Aunque las noticias en la mañana de ayer parecían confirmar que la Comisión de Subsecretarios había eliminado el polémico artículo 17 bis de la Ley de Impulso de la Sociedad de la Información (LISI), ése que otorga a sociedades privadas como la SGAE la potestad de ejercer de juez y parte a la hora de cerrar una página web, noticias confirmadas en los medios comunicación y celebradas por los internautas convenientemente, lo cierto es que dos artículos posteriores me han devuelto la incertidumbre en torno a este espinoso asunto.

Por un lado, Luz Fernández en elpais.com advierte de la confusión que rodea a este polémico subterfugio legal y cita fuentes del Ministerio de Industria que no descartan, a pesar de lo dicho y publicado, su inclusión en el anteproyecto que estudiará el Consejo de Ministros bien hoy o bien dentro de una semana, extremo que tampoco se ha querido confirmar por parte de las fuentes gubernamentales.

Por el otro, hispanidad.tv asegura que el Gobierno ha decidido ignorar las “reticencias” de la Comisión de Subsecretarios y llevar el anteproyecto, tal como está, al Consejo de Ministros del próximo 20 de abril (aquí también se mojan en la fecha). Según esta web, ha sido Teresa Fernández de la Vega, vicepresidenta primera del Gobierno, la que se ha liado la manta de la SGAE a la cabeza y se ha propuesto sacar adelante la ley, caiga quien caiga.

De ser ciertas la afirmaciones vertidas en estos dos artículos, el asunto se presentaría de una gravedad extrema, pues tendríamos a un Gobierno que se salta a la torera consejos y comisiones, la debida transparencia informativa y el marco constitucional para sacar adelante una ley a la medida de un lobby que no representa ni el interés general de la ciudadanía ni el interés absoluto de aquellos a los que dice representar. Estaríamos, siempre que se confirmen estos extremos, ante un hecho inaudito que debe ser frenado y revisado de inmediato.

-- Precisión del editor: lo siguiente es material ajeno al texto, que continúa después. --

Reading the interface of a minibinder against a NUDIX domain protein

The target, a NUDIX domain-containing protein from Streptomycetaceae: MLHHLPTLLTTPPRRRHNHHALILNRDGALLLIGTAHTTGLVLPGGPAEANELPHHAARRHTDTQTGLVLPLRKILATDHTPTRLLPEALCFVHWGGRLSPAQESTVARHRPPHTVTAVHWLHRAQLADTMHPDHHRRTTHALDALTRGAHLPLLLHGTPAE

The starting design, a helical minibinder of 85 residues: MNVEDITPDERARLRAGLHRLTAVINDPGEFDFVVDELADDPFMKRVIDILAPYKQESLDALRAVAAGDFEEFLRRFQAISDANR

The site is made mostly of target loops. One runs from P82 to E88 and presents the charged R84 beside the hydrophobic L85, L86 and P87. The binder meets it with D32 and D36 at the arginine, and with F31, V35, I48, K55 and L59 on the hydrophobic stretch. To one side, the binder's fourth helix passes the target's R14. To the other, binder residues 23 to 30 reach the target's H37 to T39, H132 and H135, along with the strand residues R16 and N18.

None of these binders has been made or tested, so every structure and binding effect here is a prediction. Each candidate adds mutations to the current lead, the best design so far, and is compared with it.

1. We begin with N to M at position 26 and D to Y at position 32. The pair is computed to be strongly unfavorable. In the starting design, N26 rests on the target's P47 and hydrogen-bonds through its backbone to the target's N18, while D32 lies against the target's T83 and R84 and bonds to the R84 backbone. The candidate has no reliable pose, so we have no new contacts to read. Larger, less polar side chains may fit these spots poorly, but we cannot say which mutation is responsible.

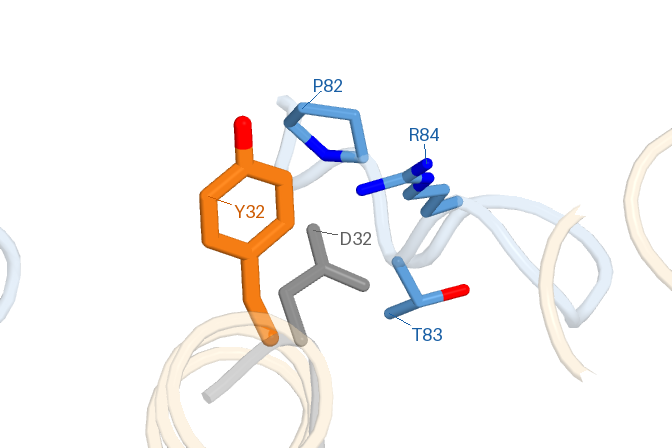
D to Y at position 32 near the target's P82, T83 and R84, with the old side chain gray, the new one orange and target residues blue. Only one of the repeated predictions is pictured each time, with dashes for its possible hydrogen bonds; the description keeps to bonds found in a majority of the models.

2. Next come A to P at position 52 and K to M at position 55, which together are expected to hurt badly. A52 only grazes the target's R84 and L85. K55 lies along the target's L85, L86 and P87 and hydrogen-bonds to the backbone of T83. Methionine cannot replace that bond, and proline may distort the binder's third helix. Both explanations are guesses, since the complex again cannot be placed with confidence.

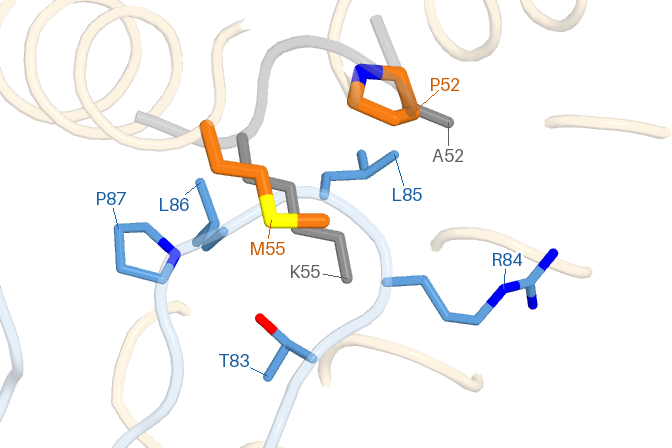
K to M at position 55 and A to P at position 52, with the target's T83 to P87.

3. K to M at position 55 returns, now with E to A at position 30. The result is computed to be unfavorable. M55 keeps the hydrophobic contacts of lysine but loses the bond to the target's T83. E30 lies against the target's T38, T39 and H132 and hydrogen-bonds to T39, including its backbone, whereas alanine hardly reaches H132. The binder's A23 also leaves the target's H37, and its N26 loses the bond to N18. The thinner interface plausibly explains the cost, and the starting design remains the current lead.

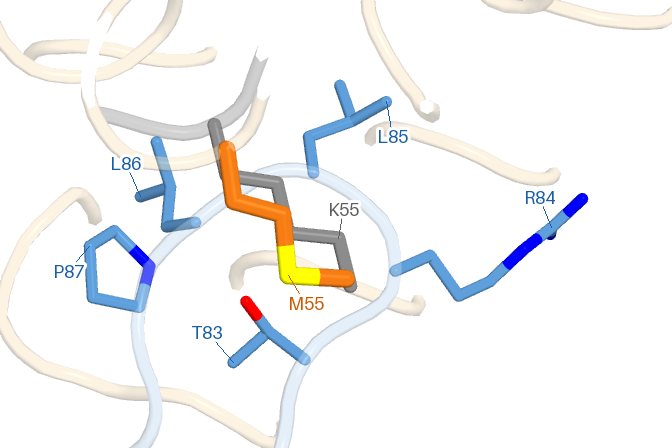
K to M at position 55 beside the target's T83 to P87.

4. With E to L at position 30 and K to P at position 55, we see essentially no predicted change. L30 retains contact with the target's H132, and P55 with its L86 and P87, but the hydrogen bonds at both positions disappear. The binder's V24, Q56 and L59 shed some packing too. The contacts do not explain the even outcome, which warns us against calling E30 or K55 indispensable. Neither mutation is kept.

La Asociación de Internautas (AI) ya ha solicitado una reunión urgente del Consejo Asesor de Telecomunicaciones para exigir información y adoptar las medidas oportunas. Pero no es sólo la AI, sino toda la comunidad internauta la que debimos permanecer en alerta y llevar a cabo las acciones que procedan hasta desterrar definitivamente esta seria amenaza contra la Red, la pluralidad, la libertad de expresión y la misma democracia.